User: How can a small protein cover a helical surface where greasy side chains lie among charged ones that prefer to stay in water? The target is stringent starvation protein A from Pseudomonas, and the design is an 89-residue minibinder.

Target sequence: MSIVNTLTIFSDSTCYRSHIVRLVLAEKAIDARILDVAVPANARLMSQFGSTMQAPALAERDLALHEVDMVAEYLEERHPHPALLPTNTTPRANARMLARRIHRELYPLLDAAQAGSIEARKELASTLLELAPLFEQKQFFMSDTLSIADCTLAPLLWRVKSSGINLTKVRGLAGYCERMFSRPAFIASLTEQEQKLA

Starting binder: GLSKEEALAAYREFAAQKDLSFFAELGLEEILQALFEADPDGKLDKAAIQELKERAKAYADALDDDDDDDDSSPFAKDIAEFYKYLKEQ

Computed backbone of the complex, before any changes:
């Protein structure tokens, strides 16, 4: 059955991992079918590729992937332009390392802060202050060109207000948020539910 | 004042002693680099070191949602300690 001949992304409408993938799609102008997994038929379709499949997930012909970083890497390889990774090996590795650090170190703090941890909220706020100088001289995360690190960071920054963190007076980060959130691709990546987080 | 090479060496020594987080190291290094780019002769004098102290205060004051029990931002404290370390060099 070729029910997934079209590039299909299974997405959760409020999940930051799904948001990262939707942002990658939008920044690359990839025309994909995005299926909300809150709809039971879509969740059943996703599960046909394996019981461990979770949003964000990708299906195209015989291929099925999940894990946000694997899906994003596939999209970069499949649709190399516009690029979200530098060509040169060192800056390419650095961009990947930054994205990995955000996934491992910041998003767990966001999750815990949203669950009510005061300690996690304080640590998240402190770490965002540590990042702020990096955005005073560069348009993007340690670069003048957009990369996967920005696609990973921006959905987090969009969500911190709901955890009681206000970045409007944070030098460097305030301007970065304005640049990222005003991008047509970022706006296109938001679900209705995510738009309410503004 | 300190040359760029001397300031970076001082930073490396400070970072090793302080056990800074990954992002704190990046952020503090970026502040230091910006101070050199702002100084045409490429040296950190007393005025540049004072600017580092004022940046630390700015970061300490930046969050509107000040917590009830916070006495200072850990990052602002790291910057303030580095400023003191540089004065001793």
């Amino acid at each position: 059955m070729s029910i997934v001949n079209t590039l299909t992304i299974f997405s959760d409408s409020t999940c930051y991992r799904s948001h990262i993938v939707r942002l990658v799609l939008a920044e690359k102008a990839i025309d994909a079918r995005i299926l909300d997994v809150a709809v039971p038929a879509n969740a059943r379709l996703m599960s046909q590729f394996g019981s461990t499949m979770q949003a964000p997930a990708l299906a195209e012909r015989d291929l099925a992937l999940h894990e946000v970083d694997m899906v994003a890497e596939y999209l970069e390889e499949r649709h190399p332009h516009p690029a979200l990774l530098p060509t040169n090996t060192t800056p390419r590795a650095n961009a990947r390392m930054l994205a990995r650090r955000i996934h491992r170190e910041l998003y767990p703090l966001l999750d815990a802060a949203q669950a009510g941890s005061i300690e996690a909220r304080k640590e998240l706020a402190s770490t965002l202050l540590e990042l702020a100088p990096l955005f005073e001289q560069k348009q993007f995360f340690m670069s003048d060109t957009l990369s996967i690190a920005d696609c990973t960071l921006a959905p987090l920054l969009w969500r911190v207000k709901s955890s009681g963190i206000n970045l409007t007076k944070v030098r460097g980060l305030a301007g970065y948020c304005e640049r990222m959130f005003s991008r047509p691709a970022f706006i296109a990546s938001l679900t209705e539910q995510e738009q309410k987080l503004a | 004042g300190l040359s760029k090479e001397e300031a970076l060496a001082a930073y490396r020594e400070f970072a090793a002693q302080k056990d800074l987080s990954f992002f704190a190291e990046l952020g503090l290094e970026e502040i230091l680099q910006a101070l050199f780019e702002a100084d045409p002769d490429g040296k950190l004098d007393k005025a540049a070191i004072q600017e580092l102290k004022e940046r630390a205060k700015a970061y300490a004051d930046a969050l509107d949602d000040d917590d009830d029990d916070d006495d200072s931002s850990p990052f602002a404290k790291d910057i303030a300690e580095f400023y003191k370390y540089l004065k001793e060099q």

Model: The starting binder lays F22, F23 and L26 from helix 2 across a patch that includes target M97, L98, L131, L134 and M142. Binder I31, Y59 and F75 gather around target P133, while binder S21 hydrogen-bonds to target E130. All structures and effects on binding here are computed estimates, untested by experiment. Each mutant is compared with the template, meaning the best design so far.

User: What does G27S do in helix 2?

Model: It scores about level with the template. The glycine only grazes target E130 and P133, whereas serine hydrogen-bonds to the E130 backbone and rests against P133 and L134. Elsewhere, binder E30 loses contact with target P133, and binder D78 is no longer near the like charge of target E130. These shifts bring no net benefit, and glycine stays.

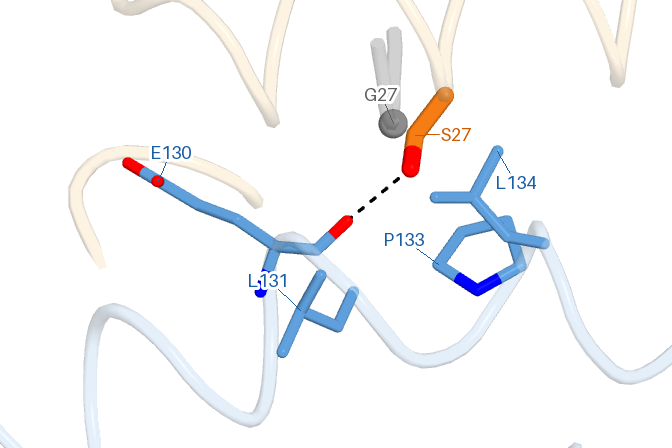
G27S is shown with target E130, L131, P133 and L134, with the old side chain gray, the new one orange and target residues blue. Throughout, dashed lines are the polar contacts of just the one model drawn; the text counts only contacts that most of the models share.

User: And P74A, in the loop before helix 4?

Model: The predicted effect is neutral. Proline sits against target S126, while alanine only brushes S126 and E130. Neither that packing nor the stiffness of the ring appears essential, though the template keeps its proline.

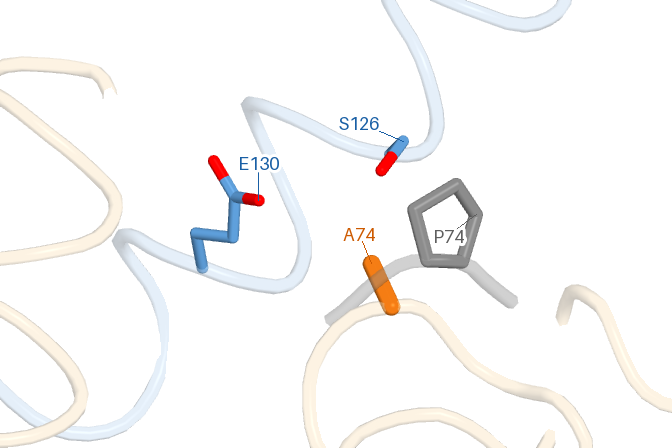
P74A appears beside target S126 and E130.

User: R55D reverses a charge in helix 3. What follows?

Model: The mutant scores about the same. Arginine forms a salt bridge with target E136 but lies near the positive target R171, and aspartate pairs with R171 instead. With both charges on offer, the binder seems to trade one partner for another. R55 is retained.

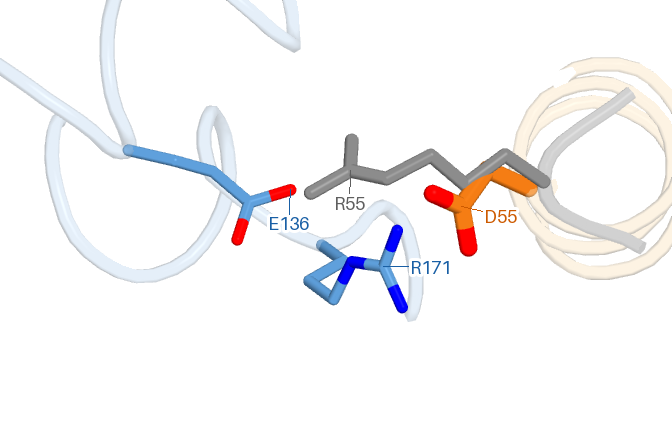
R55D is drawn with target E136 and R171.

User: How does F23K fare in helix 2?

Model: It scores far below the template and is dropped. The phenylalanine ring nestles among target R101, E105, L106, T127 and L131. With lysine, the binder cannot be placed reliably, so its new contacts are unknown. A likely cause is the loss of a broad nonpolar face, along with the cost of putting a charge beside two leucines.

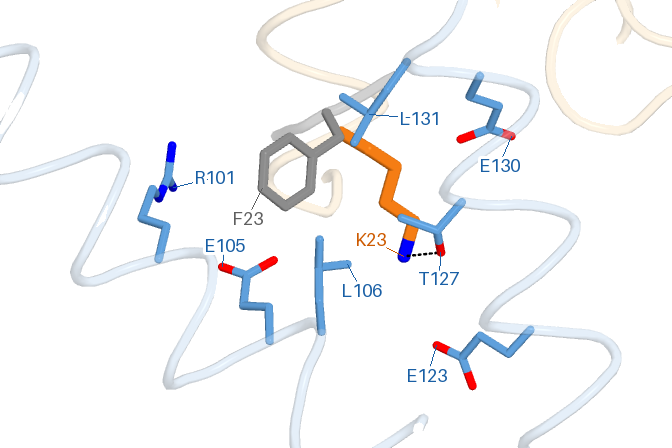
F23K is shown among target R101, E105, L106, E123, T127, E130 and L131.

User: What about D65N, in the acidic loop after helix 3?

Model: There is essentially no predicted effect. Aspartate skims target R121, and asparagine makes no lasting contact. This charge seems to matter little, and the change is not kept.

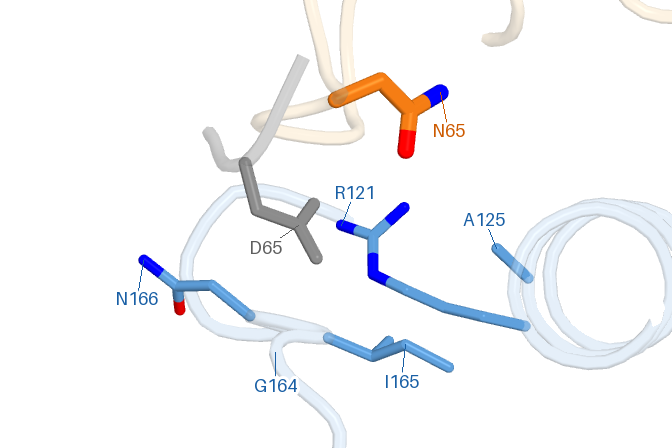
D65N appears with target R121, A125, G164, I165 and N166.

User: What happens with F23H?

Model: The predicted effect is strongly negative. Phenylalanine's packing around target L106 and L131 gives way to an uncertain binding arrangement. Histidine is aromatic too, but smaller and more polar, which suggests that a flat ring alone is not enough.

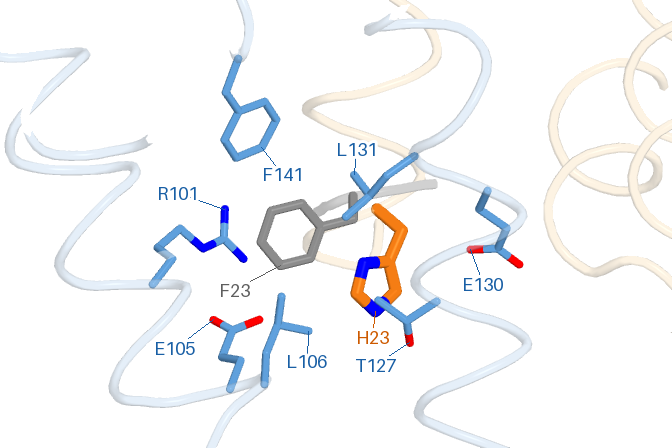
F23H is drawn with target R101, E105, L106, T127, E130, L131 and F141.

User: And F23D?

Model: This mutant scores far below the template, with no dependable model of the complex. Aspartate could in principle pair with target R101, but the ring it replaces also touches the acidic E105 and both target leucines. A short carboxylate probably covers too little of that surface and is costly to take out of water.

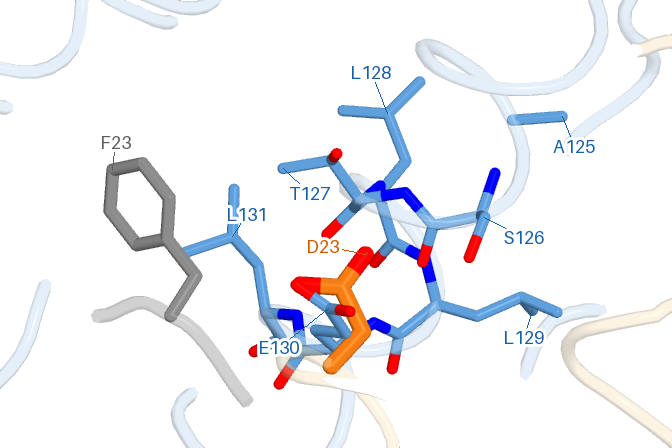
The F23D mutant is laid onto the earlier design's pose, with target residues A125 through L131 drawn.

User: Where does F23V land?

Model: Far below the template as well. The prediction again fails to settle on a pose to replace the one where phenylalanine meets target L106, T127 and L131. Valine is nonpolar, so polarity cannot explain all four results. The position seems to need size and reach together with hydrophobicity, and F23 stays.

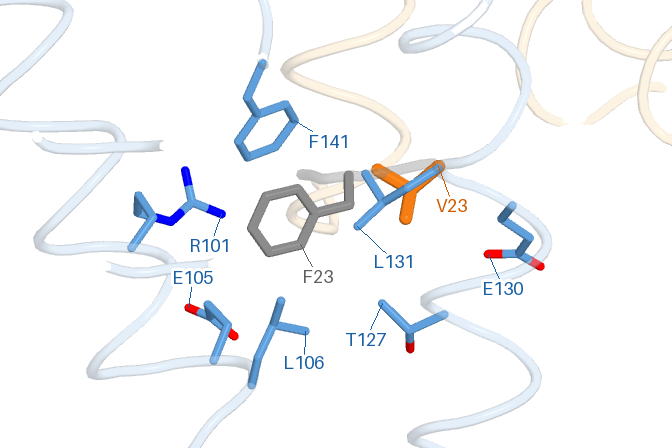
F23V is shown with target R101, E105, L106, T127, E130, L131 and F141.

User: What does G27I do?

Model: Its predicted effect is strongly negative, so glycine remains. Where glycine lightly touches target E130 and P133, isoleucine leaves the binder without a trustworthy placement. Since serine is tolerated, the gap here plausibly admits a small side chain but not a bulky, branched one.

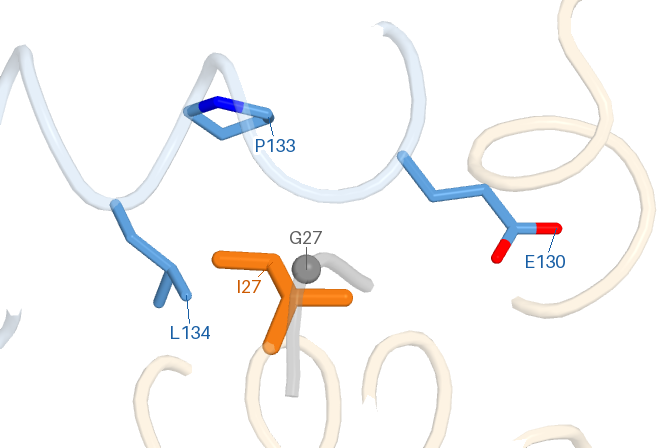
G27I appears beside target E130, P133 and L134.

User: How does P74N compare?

-- -- --

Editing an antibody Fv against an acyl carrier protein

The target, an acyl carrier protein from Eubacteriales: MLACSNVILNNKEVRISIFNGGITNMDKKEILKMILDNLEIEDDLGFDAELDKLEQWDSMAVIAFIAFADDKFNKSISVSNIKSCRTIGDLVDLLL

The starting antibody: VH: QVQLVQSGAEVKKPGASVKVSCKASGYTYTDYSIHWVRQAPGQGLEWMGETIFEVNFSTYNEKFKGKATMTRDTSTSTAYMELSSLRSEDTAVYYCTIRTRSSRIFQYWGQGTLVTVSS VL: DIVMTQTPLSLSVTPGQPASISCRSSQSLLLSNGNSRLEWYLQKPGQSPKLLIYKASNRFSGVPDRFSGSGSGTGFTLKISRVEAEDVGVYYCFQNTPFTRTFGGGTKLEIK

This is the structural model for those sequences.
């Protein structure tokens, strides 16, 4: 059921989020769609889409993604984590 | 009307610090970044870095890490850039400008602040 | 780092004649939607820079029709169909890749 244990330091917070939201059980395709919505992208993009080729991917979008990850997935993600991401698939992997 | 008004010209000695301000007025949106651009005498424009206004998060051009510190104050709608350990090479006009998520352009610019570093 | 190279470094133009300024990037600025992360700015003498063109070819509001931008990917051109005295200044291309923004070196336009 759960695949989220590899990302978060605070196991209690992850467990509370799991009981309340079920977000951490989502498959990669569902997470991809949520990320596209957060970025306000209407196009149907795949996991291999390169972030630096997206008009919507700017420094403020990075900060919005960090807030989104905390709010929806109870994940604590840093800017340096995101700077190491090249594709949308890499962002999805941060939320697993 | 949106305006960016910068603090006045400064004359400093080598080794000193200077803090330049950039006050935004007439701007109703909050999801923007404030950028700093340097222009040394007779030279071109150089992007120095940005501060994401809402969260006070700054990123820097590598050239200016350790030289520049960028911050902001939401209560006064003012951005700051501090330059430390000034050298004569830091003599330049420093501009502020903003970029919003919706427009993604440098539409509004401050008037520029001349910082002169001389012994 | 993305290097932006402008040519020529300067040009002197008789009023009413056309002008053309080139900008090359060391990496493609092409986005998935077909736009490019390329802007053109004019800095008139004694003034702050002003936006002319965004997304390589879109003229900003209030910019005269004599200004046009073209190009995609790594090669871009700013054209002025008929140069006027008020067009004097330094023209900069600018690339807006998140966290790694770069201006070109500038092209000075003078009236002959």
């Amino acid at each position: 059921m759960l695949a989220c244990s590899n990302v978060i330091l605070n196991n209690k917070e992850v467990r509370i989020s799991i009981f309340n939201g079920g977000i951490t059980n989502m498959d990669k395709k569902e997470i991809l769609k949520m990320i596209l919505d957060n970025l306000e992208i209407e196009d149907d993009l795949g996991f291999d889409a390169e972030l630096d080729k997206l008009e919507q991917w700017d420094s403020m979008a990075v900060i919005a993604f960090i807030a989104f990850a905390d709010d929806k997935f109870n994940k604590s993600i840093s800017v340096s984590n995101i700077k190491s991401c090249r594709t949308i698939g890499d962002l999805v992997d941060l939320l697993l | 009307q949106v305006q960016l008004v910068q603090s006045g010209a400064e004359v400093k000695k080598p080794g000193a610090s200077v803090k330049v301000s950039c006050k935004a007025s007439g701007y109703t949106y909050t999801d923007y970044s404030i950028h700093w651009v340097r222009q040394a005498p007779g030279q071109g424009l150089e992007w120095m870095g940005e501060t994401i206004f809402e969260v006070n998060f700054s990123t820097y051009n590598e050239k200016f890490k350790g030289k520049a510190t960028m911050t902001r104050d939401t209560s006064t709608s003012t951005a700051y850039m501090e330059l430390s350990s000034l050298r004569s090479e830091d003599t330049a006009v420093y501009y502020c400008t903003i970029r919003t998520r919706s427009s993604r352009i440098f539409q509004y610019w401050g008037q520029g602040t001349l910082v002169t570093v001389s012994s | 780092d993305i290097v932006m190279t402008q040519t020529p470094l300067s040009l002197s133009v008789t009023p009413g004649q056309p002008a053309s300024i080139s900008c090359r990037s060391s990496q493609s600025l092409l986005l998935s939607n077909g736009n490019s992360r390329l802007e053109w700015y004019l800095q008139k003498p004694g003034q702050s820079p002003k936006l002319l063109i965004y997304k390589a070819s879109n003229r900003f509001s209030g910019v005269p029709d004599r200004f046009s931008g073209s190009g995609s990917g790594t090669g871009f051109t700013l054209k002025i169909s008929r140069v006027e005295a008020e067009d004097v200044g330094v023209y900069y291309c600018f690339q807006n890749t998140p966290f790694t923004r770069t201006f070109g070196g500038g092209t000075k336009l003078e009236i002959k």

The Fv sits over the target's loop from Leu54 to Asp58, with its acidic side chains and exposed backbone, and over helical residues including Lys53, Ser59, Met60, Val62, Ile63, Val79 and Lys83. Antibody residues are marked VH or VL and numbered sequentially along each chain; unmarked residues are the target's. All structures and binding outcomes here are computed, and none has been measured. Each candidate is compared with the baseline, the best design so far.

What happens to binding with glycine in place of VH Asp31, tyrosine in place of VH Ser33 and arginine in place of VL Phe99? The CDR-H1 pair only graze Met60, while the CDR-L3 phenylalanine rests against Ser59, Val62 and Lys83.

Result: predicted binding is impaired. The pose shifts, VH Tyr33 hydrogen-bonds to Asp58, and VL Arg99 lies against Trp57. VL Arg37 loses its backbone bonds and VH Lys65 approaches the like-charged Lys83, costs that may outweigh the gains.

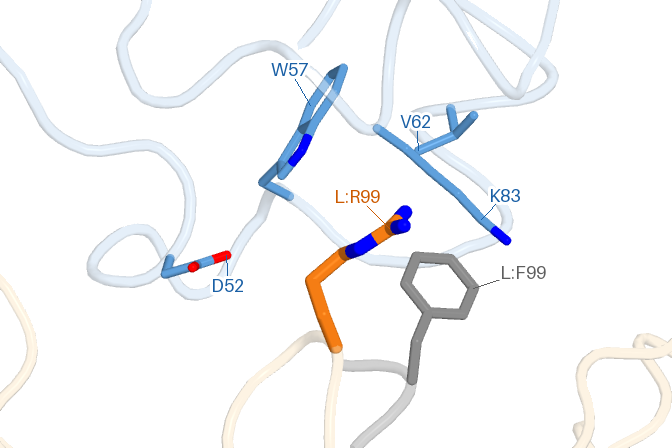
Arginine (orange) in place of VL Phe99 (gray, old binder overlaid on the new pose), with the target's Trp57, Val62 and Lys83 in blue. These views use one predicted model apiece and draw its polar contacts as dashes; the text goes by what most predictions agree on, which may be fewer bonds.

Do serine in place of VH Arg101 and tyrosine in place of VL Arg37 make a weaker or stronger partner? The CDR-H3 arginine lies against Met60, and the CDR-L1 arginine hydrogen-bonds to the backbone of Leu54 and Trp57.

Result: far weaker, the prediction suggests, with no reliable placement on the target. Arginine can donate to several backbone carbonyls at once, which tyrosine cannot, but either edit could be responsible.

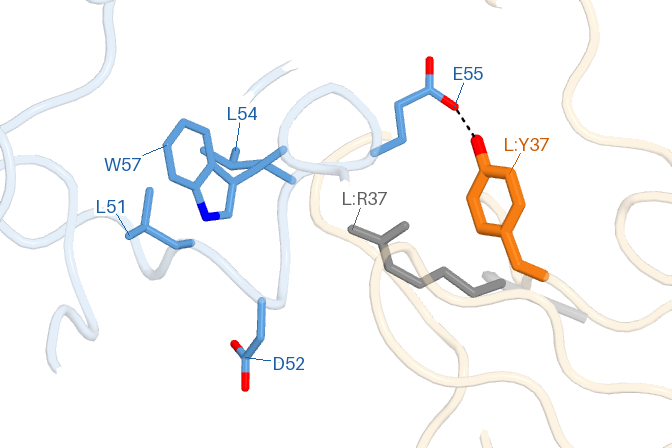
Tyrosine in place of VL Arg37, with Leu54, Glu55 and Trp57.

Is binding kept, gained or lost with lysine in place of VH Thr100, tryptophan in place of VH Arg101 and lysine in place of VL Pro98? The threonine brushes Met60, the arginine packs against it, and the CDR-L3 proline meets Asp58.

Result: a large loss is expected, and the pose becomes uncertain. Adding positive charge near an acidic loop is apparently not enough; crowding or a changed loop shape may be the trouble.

-- -- --

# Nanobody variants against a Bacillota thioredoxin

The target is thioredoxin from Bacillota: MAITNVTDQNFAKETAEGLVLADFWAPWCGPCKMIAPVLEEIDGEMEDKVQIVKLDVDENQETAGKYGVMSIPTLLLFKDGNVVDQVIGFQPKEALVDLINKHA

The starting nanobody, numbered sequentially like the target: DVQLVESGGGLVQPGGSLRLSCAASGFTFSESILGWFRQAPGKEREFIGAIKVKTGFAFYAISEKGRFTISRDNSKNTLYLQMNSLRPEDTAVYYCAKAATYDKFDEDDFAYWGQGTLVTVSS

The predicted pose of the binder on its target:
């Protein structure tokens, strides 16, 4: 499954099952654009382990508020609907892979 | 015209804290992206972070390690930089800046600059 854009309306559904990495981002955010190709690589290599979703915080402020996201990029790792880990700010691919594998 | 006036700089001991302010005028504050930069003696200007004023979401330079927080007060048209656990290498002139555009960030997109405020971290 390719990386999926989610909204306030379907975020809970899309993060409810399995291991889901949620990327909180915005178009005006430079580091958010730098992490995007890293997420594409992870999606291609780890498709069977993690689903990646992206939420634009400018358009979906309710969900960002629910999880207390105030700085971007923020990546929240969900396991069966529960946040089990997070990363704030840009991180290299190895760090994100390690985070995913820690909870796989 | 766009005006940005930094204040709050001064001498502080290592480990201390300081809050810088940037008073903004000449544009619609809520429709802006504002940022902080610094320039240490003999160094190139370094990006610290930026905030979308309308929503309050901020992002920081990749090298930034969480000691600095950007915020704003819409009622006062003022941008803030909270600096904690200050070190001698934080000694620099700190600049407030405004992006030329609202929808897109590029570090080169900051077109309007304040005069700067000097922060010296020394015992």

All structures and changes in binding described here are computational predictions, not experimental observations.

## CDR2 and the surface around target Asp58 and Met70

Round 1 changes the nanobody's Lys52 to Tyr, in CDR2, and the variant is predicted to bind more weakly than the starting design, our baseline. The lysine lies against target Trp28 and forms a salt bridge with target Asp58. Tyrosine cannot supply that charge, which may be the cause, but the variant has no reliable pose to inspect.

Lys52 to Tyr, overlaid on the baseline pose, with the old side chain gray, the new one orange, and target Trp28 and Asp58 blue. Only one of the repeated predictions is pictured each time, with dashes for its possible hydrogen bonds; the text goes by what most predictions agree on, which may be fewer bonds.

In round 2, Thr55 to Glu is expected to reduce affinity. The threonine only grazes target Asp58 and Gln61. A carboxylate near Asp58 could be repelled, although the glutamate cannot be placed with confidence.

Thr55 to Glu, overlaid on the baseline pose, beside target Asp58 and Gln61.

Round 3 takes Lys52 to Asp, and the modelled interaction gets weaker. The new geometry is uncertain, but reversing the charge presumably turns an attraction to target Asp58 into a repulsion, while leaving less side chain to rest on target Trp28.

-- -- --

▶ Problem details:
Return exactly the lines above from the line that has "User: How can" through the line that has "Computed backbone of", inclusive, and nothing else.

▶ Exercise result:
User: How can a small protein cover a helical surface where greasy side chains lie among charged ones that prefer to stay in water? The target is stringent starvation protein A from Pseudomonas, and the design is an 89-residue minibinder.

Target sequence: MSIVNTLTIFSDSTCYRSHIVRLVLAEKAIDARILDVAVPANARLMSQFGSTMQAPALAERDLALHEVDMVAEYLEERHPHPALLPTNTTPRANARMLARRIHRELYPLLDAAQAGSIEARKELASTLLELAPLFEQKQFFMSDTLSIADCTLAPLLWRVKSSGINLTKVRGLAGYCERMFSRPAFIASLTEQEQKLA

Starting binder: GLSKEEALAAYREFAAQKDLSFFAELGLEEILQALFEADPDGKLDKAAIQELKERAKAYADALDDDDDDDDSSPFAKDIAEFYKYLKEQ

Computed backbone of the complex, before any changes:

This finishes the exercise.